Le philosophe de la biologie Kepa Ruiz Mirazoexpert en origine de la vie et en modèles protocellulaires, salue également « l’excellent travail » de García Ruiz. « La pertinence et l’intérêt spécifique de ces recherches, au-delà de situer les premiers pas vers la vie à des époques très reculées, réside dans le fait que la synthèse de molécules organiques à la Miller s’accompagne ici de la formation de compartiments ayant une taille, une morphologie et une topologie semblables à celles d’une cellule », souligne Ruiz Mirazo, de l’Université du Pays Basque.

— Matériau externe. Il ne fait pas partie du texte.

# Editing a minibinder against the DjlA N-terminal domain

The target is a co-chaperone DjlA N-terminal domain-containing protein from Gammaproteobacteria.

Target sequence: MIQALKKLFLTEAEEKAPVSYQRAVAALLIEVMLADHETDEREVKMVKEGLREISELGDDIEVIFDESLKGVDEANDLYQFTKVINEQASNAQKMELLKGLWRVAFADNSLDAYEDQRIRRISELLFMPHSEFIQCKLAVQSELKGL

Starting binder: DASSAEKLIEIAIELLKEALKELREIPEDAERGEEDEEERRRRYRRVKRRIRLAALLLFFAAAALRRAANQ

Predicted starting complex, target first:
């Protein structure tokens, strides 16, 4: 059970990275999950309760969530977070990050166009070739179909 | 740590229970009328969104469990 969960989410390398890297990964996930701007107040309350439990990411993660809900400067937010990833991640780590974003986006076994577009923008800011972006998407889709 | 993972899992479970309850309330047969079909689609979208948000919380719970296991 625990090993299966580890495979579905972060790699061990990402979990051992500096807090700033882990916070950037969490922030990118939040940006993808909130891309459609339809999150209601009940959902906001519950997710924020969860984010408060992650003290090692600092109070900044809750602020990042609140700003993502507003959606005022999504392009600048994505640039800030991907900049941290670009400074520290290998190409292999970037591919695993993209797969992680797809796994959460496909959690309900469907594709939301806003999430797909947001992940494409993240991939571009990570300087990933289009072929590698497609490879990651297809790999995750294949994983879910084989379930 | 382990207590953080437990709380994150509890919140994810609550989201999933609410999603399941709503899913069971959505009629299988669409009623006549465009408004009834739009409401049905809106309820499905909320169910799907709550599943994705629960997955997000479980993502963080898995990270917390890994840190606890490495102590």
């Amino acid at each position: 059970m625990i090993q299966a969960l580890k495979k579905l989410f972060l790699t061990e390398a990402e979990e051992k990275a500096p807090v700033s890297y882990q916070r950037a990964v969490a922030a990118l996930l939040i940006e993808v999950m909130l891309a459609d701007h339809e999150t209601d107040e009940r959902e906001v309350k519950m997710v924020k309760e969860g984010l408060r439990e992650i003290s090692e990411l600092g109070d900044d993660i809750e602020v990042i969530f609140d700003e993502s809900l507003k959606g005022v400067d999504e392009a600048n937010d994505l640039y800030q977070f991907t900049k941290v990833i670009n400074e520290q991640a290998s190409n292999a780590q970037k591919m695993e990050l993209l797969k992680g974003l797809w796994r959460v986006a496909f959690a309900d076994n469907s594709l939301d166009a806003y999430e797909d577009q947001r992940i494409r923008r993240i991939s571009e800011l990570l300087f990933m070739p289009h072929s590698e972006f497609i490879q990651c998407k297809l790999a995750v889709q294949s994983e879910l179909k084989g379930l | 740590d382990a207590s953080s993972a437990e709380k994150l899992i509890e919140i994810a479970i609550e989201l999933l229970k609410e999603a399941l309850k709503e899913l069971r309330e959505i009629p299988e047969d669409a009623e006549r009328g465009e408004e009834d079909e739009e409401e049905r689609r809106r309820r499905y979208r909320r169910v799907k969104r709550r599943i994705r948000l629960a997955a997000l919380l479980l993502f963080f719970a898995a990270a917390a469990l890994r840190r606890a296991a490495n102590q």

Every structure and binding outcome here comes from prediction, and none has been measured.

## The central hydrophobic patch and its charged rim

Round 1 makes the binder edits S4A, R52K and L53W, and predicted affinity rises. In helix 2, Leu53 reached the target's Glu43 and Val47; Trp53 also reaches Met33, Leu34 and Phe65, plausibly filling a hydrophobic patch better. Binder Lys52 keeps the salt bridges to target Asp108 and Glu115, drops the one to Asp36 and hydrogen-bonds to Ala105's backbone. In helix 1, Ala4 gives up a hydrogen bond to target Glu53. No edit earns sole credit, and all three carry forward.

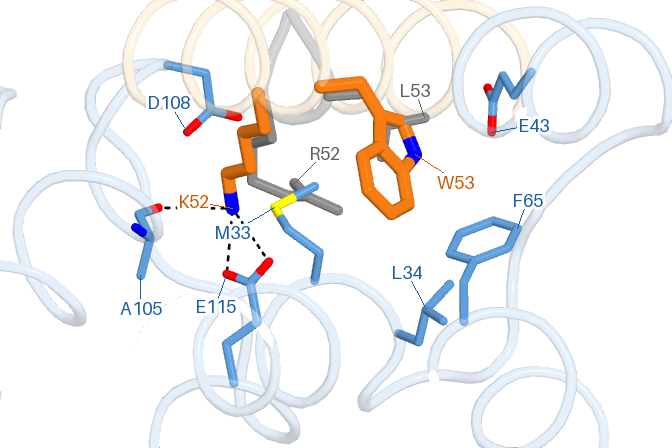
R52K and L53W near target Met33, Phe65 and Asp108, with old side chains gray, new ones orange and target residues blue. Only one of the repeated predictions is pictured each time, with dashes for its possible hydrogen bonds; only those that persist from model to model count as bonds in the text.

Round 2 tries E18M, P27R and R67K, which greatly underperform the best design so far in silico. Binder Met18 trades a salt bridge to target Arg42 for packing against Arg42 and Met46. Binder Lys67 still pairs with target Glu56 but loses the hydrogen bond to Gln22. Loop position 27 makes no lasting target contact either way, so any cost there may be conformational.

“Il reste à déterminer – et j’espère que ce groupe relèvera maintenant le défi de le démontrer – si ces types de structures supramoléculaires fermées et creuses pourraient être couplées à une chimie prébiotique avec laquelle elles pourraient coévoluer vers des formes d’organisation.” vraiment protocellulaireétablissant des mécanismes d’échange de matière et d’énergie avec son environnement », prévient Ruiz Mirazo. « De mon point de vue, l’encapsulation de précurseurs biomoléculaires, bien que nécessaire (comme le défendent les auteurs de l’article), n’est pas en soi une condition suffisante pour qu’un compartiment soit conçu comme protocole. Or, c’est ainsi que la science avance, dans tous ses domaines : plus une réalisation est importante, plus elle soulève des questions ouvertes autour d’elle. Continuer à enquêter dans cette voie élargira sans aucun doute les horizons dans la recherche de nos origines les plus profondes et les plus lointaines, en tant qu’entités biologiques que nous sommes », affirme ce chercheur.
Le géologue Juan Manuel García Ruiz prépare une expédition en 2026 au Kenya, dans la vallée du Rift, un endroit qu’il considère relativement similaire à celui de la Terre primitive, avec des lacs alcalins et de la silice en abondance. Entre-temps, son groupe continuera de répéter l’expérience de Miller dans de nouvelles versions, par exemple en modifiant la température et en ajoutant des ingrédients tels que du soufre, du phosphore et du monoxyde de carbone. « Nous allons prolonger le temps et commencer à cuisiner, et voir ce qui se passe », annonce-t-il.